Alberto Giubilo, uno dei massimi esperti italiani di ippica e di equitazione e, en passant, giornalista e cronista sportivo, diceva che senza tutte le ore, trascorse inutilmente in attesa in aeroporto, per memorabili ritardi, disguidi e simili, sarebbe stato più giovane di vent’anni.

In questa “boutade” c’è un fondo di verità perché tutti noi siamo finiti nel corridoio dei passi perduti di qualche aeroporto o stazione ferroviaria, a volte per un tempo che ci è parso interminabile e con motivazioni più o meno attendibili.

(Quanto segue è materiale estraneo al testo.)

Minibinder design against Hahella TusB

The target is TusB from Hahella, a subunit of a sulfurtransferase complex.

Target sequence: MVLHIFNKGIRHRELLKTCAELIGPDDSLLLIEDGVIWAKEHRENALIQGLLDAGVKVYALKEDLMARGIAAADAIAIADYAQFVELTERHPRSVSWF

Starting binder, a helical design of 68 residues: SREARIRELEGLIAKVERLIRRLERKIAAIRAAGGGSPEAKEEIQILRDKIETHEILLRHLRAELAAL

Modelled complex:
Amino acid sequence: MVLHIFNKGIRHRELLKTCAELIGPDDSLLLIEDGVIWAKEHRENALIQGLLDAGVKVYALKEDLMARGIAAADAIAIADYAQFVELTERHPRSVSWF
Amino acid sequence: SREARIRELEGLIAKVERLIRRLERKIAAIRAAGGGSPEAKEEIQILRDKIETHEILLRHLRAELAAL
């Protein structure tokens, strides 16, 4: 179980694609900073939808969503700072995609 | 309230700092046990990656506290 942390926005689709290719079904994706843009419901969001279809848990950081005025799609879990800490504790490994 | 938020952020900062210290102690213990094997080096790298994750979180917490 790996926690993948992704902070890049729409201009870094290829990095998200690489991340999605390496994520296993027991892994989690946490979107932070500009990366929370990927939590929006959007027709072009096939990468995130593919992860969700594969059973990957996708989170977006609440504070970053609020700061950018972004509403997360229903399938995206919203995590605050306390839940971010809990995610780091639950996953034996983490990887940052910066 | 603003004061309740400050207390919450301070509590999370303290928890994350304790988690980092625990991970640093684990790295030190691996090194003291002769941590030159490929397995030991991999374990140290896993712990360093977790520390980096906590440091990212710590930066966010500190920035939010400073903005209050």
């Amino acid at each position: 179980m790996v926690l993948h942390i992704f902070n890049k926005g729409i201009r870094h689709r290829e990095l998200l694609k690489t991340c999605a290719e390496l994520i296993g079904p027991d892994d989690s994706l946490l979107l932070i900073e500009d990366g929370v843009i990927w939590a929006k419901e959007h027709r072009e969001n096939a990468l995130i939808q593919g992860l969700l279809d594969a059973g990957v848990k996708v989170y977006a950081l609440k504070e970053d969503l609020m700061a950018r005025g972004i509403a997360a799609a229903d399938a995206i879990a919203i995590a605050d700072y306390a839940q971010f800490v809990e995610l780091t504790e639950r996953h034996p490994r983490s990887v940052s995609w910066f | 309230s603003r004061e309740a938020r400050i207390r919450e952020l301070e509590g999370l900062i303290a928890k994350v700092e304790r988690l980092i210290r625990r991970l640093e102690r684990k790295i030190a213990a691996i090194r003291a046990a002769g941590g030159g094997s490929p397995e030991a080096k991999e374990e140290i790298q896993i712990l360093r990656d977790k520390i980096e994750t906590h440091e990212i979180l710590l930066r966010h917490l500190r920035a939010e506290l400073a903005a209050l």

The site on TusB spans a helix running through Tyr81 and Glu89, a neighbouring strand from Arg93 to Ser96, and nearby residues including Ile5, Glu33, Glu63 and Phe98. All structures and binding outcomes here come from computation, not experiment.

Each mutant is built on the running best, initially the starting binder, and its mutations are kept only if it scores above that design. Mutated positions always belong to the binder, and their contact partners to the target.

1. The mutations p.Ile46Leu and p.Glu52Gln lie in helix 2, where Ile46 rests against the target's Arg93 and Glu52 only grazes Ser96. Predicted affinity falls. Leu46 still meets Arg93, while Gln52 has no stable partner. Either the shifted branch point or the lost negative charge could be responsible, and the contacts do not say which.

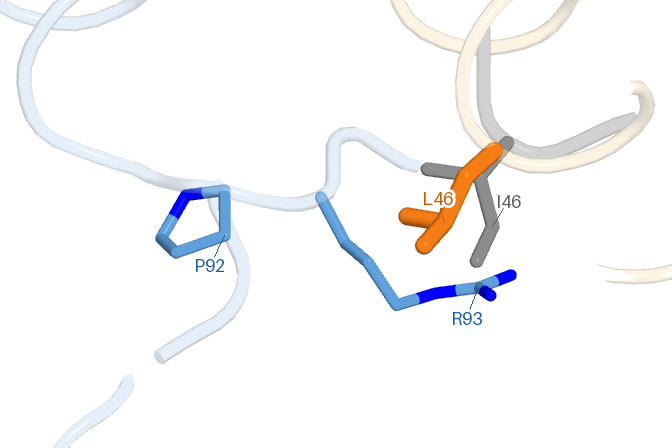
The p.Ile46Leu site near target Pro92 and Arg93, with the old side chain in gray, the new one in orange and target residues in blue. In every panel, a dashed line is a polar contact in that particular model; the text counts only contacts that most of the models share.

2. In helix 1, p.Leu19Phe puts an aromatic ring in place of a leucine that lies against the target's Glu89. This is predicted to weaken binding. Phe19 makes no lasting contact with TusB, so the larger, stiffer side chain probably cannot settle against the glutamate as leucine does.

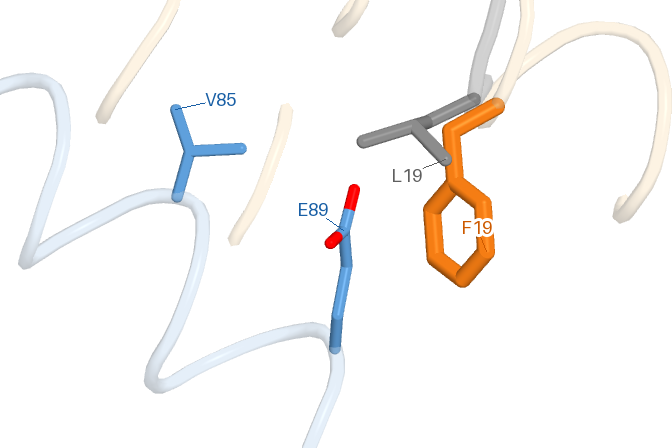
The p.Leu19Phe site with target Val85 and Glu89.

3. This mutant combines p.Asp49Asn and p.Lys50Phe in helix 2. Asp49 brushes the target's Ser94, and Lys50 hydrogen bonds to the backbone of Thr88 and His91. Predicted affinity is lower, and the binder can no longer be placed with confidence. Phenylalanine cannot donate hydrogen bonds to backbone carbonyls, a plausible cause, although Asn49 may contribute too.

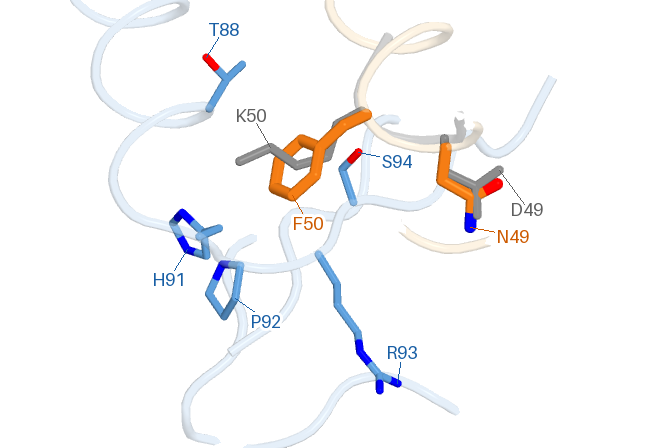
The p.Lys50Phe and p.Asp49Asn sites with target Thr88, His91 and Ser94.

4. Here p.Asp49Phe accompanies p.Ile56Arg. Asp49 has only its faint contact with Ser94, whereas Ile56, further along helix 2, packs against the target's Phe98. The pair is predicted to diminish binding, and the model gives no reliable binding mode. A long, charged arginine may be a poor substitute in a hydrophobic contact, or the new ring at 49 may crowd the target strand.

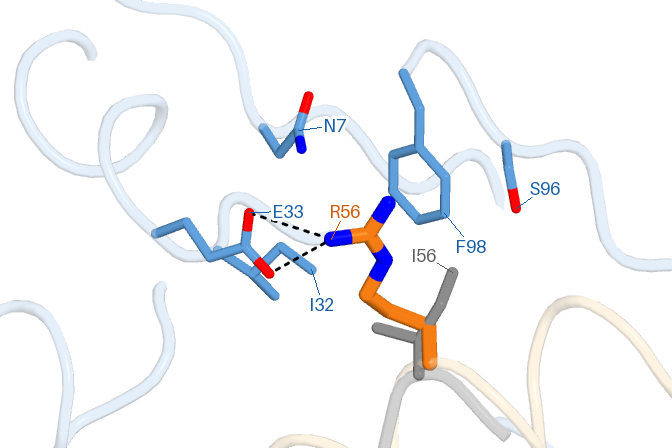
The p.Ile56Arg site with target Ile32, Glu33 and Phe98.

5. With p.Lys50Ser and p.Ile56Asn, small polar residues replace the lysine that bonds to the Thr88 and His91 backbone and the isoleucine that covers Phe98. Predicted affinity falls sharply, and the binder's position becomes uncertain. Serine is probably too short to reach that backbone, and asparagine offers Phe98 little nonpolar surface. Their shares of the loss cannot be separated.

Credo che uno degli incubi ricorrenti di molte persone sia appunto quello di ritrovarsi in un posto sperduto, nell’attesa ormai disperata, di un aereo, di un treno o di una nave. Io personalmente vivo ancora con un brivido ghiacciato lungo la schiena l’attesa, in piena notte, e per tante ore, di un traghetto su una banchina, buia e ventosa, di una remota isola greca.
Al di là dell’oggettiva lunghezza di certe attese, c’è il nostro aspetto soggettivo: viviamo questo tempo perduto come una sottrazione, quasi il furto di un pezzo della nostra vita, una condanna più o meno lunga all’ansia e al pessimismo che ne consegue. E invece, se ne fossimo capaci, potrebbe essere un momento tutto nostro, per riordinare le idee, buttare alcune zavorre e ritrovare capacità progettuali (per esempio: stilando mentalmente delle liste) e soprattutto un’occasione per rilassarci e riascoltare la nostra musica interiore.

Ricordo un vecchio libro di Britt Ekland (qui sopra in una foto del 1972, Allan warren, CC BY-SA 3.0 Wikimedia Commons), attrice e modella svedese bellissima ed ex moglie di Peter Sellers, che raccontava come lei riuscisse negli aeroporti e durante il volo a rilassarsi addirittura idratando la pelle al massimo (l’aria pressurizzata, si sa, non fa bene alla pelle) ma soprattutto leggendo un buon libro e cercando di dormire nel migliore dei modi.
Non dobbiamo rassegnarci alle attese e darla vinta all’ansia. Io, per esempio, ho utilizzato “un’ora morta” per raccontarvi tutto questo.